The next breakthrough came with the iPhone. This breakthrough was not only about integrating computer and phone capabilities into a very small form factor but also about the multi-touch interaction method, which further lowered the interaction barrier, elevating the user base of smartphones (including tablets) by an order of magnitude compared to PCs.
Moreover, its App Store ecosystem directly became the software standard of the mobile internet era. In 2024, the global App Store ecosystem facilitated approximately $1.3 trillion in developer billings and sales.
Now, the problem with AI is that it has intelligence, strong software capabilities, but currently primarily operates and interacts through chat interfaces and non-AI-native devices like computers/phones. It lacks persistent memory of user identity and hardware specifically designed for intelligent interaction.
A preliminary industry consensus is that the next stage requires intelligent agent systems that can naturally interact with people and the real world. These systems need to anticipate needs, reduce cognitive load, and operate like collaborative partners rather than waiting for commands like traditional software.
Currently, at the software level, AI has already spawned super-startups like OpenAI and Anthropic with valuations approaching a trillion dollars. Once AI-native hardware further develops, its impact on the tech industry is likely to be on the scale of the iPhone.
However, for "proactive" AI-native hardware to mature is a complex engineering task. For instance, Hark needs to build this entire system across layers like models, AI hardware, interaction, and memory.
First, their models will possess agent capabilities, multimodal capabilities, and memory capabilities, able to remember who the user is, what they've said, and work across products and services the user already uses.
They will design AI-native hardware, integrated with Hark's foundational models. And judging from their recruitment for real-time voice infrastructure positions, their interaction interface is likely to start with voice.
Developing "Proactive" AI: Chinese Startups Hold an Advantage
Current AI, whether ChatBots or Agents, are temporarily just tools because they are trapped on screens. Only when people need them do they issue commands and get results.
Compared to these "passive" AIs, why is "proactive" AI important? Because it transforms AI from a tool into a collaborator. AI can, to a certain extent, independently think for people, act for people, and accomplish tasks.
Building a "proactive" AI system requires an AI-native hardware that combines software and hardware. It needs to possess perception, memory, intelligence, new and lower-barrier interaction methods, and needs to be always by the user's side (always on).
During the previous exploration period for AI hardware (e.g., smart speakers, etc.), it had perception but could only store, intelligence was insufficient, and interaction was rigid.
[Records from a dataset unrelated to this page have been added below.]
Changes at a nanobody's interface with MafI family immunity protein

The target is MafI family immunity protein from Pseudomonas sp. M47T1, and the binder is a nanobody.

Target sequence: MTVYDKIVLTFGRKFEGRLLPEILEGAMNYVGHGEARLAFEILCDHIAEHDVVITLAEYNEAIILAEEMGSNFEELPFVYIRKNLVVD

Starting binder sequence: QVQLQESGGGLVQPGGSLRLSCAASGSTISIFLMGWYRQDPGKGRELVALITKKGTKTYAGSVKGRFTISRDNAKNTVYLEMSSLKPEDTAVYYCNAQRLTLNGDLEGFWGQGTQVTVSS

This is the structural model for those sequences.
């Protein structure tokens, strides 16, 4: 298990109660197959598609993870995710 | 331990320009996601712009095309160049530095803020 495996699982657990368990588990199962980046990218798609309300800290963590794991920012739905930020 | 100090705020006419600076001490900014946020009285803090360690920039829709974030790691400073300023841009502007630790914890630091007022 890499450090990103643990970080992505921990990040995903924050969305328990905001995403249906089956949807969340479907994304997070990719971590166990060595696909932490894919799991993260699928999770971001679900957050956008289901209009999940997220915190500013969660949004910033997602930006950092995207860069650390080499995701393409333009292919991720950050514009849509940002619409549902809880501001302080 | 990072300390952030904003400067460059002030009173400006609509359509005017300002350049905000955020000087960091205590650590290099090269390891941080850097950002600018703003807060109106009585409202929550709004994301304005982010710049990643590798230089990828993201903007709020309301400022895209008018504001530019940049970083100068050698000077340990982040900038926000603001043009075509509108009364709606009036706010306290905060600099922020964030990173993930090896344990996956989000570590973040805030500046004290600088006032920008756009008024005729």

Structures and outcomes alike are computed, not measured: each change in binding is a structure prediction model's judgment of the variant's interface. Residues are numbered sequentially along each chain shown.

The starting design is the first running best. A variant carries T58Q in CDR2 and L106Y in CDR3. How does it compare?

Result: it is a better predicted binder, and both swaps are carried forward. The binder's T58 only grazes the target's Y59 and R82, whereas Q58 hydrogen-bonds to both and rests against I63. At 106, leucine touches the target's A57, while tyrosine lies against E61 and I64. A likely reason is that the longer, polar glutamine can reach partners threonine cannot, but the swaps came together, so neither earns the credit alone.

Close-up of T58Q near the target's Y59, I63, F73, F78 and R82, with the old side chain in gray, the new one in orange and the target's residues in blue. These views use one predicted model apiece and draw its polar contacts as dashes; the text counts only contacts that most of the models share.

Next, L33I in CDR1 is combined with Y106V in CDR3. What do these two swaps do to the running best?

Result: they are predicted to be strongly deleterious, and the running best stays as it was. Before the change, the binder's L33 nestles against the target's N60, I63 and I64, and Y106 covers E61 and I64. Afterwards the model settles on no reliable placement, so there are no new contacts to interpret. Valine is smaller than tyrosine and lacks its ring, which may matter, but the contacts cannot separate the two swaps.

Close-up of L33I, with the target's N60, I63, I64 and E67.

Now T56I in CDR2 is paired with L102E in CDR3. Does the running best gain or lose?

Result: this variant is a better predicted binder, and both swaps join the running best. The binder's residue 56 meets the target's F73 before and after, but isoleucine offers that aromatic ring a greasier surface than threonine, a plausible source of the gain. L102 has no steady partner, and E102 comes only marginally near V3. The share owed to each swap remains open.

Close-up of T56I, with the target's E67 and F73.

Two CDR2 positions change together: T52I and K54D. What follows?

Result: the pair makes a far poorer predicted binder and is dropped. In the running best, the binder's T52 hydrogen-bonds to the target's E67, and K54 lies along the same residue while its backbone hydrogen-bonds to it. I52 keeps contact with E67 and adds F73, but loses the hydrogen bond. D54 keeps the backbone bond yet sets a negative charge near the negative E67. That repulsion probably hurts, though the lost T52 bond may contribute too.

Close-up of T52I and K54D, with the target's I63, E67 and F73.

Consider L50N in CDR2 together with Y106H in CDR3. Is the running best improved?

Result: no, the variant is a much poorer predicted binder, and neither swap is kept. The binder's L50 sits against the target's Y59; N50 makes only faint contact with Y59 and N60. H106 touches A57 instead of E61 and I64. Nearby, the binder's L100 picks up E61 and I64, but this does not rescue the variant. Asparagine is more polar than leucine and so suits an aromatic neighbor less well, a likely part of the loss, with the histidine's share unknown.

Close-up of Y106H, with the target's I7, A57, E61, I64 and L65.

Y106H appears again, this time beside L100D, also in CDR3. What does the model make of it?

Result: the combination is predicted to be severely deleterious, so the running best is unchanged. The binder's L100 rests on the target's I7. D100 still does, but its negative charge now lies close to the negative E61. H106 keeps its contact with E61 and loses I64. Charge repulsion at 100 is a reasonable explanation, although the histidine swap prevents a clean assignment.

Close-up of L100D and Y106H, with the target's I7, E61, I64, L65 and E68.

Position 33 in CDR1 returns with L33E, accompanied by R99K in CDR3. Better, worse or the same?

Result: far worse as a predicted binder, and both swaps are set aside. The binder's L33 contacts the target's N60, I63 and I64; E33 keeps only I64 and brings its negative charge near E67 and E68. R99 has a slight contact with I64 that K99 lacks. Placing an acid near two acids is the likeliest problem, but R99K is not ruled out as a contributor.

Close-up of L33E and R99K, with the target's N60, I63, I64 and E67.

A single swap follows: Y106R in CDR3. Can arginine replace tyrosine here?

In the current new AI boom period, perception capabilities have further improved, AI memory and intelligence have made huge leaps, interaction is still being explored, but the exploration path has become initially clear.
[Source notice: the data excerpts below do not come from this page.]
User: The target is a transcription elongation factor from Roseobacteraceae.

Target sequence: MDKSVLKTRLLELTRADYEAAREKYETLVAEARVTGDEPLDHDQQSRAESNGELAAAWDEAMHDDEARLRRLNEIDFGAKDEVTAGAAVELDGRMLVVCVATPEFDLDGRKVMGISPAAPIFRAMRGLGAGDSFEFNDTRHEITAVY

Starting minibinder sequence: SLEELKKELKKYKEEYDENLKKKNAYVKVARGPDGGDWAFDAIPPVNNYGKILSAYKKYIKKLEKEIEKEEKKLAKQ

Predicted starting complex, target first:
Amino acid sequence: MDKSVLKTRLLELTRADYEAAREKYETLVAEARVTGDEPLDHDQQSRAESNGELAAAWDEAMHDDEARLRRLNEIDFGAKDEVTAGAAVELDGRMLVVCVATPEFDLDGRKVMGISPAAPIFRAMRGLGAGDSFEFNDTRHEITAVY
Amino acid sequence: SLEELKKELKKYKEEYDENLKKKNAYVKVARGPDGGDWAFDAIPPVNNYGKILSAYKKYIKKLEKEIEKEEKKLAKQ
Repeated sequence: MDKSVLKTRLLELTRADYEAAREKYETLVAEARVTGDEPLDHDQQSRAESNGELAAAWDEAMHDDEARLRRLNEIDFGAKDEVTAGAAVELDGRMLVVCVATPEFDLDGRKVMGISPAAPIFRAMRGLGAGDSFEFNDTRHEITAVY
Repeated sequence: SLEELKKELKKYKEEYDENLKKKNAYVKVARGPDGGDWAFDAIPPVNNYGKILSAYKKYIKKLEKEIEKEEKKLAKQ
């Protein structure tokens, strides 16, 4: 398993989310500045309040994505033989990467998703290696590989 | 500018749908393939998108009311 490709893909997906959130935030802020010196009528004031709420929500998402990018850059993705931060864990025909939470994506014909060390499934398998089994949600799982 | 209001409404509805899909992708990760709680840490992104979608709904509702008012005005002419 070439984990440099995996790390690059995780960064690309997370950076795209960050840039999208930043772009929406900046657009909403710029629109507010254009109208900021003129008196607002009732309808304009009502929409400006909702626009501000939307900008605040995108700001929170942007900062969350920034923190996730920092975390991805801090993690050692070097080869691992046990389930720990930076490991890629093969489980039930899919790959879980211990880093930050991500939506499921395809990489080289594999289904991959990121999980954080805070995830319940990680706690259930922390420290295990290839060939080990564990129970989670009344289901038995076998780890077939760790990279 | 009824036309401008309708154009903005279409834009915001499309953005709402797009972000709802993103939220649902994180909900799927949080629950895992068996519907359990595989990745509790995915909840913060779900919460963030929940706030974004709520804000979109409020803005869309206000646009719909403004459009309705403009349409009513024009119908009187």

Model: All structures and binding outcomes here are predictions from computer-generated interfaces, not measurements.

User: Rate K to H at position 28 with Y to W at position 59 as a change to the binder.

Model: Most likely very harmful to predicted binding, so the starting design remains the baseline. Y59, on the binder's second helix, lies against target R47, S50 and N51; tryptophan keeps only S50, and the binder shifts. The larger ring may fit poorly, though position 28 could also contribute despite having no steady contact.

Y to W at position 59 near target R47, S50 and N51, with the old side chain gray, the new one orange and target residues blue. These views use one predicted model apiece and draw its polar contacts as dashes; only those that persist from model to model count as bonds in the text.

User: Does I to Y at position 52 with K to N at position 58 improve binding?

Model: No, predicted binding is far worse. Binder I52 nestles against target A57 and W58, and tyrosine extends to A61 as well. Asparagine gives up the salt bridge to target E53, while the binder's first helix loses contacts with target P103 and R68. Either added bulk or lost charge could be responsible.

True "proactive" AI has already taken a big step forward.
And for "proactive" AI to mature further, it's not a race for single-point breakthroughs. It requires the joint development and progress of foundational models, agent operating systems, personalized memory, and hardware terminals. The competition in AI-native hardware is a comprehensive one.
In innovating and exploring this field, Chinese startups have a greater chance of success. They possess three unique advantages: first, the manufacturing ecosystem advantage, with places like Shenzhen having the world's most complete supply chain foundation; second, the market scale advantage, as China is both the largest manufacturing country and the largest application market; third, the policy support advantage, with the country listing AI as a strategic priority, providing certainty for long-term investment.